### What you have to do
Filter the listing below down to the lines holding the word "well", and copy those lines.

### Available records
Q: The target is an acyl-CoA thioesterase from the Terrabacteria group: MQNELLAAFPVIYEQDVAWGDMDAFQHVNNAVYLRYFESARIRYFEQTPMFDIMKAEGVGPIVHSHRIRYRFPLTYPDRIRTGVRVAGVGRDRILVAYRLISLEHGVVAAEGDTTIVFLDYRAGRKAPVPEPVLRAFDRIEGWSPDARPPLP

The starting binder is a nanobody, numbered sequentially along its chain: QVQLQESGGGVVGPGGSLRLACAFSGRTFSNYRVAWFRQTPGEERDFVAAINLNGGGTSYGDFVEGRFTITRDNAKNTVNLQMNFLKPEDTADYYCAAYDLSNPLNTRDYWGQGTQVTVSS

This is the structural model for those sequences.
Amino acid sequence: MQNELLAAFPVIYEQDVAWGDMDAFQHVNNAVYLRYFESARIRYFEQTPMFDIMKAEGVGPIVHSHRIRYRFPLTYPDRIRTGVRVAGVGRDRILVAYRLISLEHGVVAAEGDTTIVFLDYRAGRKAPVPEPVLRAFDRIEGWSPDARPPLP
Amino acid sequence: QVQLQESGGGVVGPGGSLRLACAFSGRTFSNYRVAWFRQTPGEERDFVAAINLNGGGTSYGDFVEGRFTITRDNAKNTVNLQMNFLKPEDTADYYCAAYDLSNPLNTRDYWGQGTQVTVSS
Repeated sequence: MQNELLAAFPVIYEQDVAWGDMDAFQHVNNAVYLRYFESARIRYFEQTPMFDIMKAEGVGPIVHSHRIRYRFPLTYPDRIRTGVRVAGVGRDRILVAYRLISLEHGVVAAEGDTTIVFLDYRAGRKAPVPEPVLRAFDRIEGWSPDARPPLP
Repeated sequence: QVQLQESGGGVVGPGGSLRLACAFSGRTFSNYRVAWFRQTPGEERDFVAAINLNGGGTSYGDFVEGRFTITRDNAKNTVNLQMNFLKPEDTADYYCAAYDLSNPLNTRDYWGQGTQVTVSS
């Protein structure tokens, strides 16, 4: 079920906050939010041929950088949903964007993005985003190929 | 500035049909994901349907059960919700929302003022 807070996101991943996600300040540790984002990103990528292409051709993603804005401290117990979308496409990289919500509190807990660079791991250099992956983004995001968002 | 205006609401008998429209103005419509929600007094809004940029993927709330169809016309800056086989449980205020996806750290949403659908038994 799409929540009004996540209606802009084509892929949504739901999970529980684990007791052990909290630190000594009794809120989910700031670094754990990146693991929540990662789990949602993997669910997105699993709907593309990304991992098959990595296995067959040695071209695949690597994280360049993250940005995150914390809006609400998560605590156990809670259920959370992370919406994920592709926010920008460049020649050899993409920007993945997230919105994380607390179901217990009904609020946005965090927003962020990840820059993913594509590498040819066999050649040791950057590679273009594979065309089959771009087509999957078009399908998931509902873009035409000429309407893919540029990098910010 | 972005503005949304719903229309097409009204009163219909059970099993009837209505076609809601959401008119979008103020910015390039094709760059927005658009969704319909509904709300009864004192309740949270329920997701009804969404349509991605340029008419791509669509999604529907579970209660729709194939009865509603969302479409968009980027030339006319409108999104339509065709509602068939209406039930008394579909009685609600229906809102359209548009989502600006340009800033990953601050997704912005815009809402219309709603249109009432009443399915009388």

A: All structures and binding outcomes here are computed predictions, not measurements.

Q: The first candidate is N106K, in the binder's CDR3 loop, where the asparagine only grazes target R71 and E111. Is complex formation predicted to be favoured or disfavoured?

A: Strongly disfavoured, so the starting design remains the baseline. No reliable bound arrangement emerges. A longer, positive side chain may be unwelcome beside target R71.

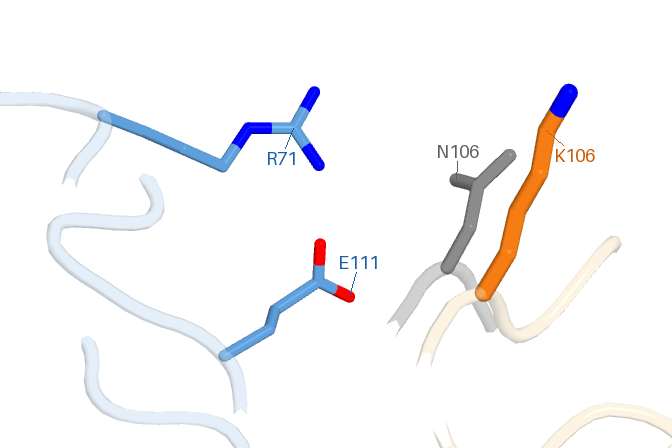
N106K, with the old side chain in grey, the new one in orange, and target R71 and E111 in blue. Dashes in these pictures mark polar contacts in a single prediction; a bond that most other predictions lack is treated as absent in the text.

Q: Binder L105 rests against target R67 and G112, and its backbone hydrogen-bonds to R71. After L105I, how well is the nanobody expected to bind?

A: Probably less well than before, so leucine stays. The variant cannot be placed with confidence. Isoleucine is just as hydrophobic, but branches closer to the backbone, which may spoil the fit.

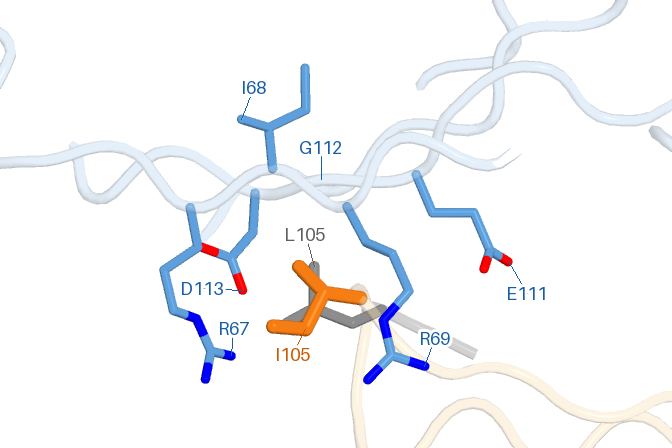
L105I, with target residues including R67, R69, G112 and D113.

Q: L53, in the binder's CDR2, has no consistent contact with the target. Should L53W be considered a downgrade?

### Solution to this problem
Q: Binder L105 rests against target R67 and G112, and its backbone hydrogen-bonds to R71. After L105I, how well is the nanobody expected to bind?
A: Probably less well than before, so leucine stays. The variant cannot be placed with confidence. Isoleucine is just as hydrophobic, but branches closer to the backbone, which may spoil the fit.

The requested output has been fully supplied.